‘Matador do Paulistano’: 24 anos de prisão

Quase dois anos após aterrorizar a zona leste de Franca e matar duas pessoas em menos de 48 horas, Rafael de Assis Bilheiros, 26, enfim, prestou contas à Justiça.

24/03/2006 | Tempo de leitura: 1 min

Imagem do Tribunal do Júri, ontem, no momento do pronunciamento da sentença que deixará Rafael Bilheiros preso por mais de duas décadas: duplo homicídio qualificado
Imagem do Tribunal do Júri, ontem, no momento do pronunciamento da sentença que deixará Rafael Bilheiros preso por mais de duas décadas: duplo homicídio qualificado
Quase dois anos após aterrorizar a zona leste de Franca e matar duas pessoas em menos de 48 horas, Rafael de Assis Bilheiros, 26, enfim, prestou contas à Justiça. “O matador do Paulistano” foi julgado ontem por duplo homicídio qualificado e passará os próximos 24 anos na cadeia.
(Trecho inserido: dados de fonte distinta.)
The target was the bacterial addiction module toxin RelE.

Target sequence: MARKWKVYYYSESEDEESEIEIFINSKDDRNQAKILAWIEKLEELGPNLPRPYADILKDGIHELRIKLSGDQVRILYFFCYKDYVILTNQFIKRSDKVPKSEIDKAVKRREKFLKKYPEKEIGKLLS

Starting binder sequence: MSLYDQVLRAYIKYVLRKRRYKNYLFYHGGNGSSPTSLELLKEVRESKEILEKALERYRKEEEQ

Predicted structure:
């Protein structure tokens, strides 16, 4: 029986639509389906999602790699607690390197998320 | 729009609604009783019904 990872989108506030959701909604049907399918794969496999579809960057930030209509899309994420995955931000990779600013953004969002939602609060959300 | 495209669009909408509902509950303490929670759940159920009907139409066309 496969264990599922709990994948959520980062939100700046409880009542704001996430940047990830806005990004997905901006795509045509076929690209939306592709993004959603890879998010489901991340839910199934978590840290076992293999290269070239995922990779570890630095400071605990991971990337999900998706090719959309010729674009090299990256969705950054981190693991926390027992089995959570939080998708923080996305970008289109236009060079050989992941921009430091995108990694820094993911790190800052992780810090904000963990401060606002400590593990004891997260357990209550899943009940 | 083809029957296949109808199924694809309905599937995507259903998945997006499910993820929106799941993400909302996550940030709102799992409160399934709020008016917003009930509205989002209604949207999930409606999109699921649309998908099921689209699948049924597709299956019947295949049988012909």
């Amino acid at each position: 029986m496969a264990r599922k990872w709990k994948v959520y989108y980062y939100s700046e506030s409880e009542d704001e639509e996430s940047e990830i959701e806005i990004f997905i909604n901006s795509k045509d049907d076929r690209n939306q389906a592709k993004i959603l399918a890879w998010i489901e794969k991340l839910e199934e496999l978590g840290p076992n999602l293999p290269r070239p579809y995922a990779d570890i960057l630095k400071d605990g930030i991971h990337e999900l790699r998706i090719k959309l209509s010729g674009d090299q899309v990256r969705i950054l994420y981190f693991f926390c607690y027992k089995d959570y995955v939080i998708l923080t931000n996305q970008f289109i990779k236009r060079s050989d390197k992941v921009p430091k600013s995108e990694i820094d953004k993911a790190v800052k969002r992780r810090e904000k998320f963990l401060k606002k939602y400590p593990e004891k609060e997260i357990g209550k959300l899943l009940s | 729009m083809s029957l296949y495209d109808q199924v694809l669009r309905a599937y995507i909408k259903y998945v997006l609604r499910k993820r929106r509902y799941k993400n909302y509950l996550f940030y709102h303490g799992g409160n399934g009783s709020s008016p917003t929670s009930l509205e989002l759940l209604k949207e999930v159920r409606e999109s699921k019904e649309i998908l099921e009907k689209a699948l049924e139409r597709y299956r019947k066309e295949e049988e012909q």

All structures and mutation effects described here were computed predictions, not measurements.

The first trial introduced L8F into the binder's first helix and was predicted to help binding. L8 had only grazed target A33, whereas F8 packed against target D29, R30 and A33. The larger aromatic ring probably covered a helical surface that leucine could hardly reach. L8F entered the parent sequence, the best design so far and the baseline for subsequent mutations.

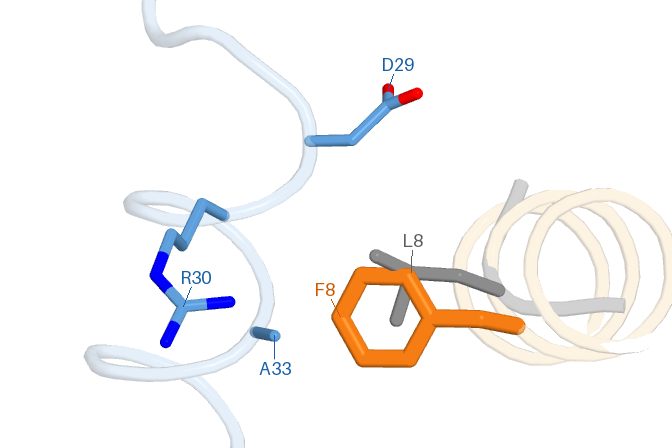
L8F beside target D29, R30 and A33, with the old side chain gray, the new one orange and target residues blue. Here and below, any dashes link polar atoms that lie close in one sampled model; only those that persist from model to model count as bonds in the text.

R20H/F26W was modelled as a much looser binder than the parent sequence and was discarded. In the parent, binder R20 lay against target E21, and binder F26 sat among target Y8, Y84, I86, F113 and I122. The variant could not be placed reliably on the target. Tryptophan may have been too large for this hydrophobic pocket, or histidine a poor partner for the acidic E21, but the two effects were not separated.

A sentença terá que ser cumprida em regime integralmente fechado. A defesa pode recorrer. Em maio de 2004, Bilheiros protagonizou uma das mais violentas ocorrências policiais já registradas em Franca. Na noite do dia 27, uma sexta-feira, executou Nilton Donizete de Lima, 25, o “Cabelinho”, com dois tiros, no Jardim Paulistano. Após o crime, ficou perambulando pelas ruas do bairro. No domingo, voltou a matar. Desta vez, a vítima foi Wellington Régis Nascimento, 16, o “Lesado”. Preso uma semana depois quando tentava fugir para Juiz de Fora (MG), justificou os assassinatos dizendo que a dupla teria tentado matá-lo no ano anterior. “Eles sabem porque morreram”, disse, na ocasião, ao Comércio. Para a polícia, o motivo de tanta violência seria um acerto de contas motivado por drogas. Depois de preso, Rafael Bilheiros não mais deixou a cadeia. Além de Franca, também ficou recolhido em Ituverava. Deixou a prisão somente ontem e para ser julgado. O Tribunal do Júri decidiu condená-lo a 12 anos de reclusão em cada um dos homicídios cometidos. Os dois crimes foram unificados em um só processo e ele “pegou” um total de 24 anos. “Foi uma condenação justa. Acredito até que a sentença saiu barata para ele, pois cometeu dois homicídios duplamente qualificado. A Justiça deu uma resposta positiva à sociedade. Fiquei satisfeito”, comentou o promotor Cláudio Watanabe Scavassini, que atuou na acusação.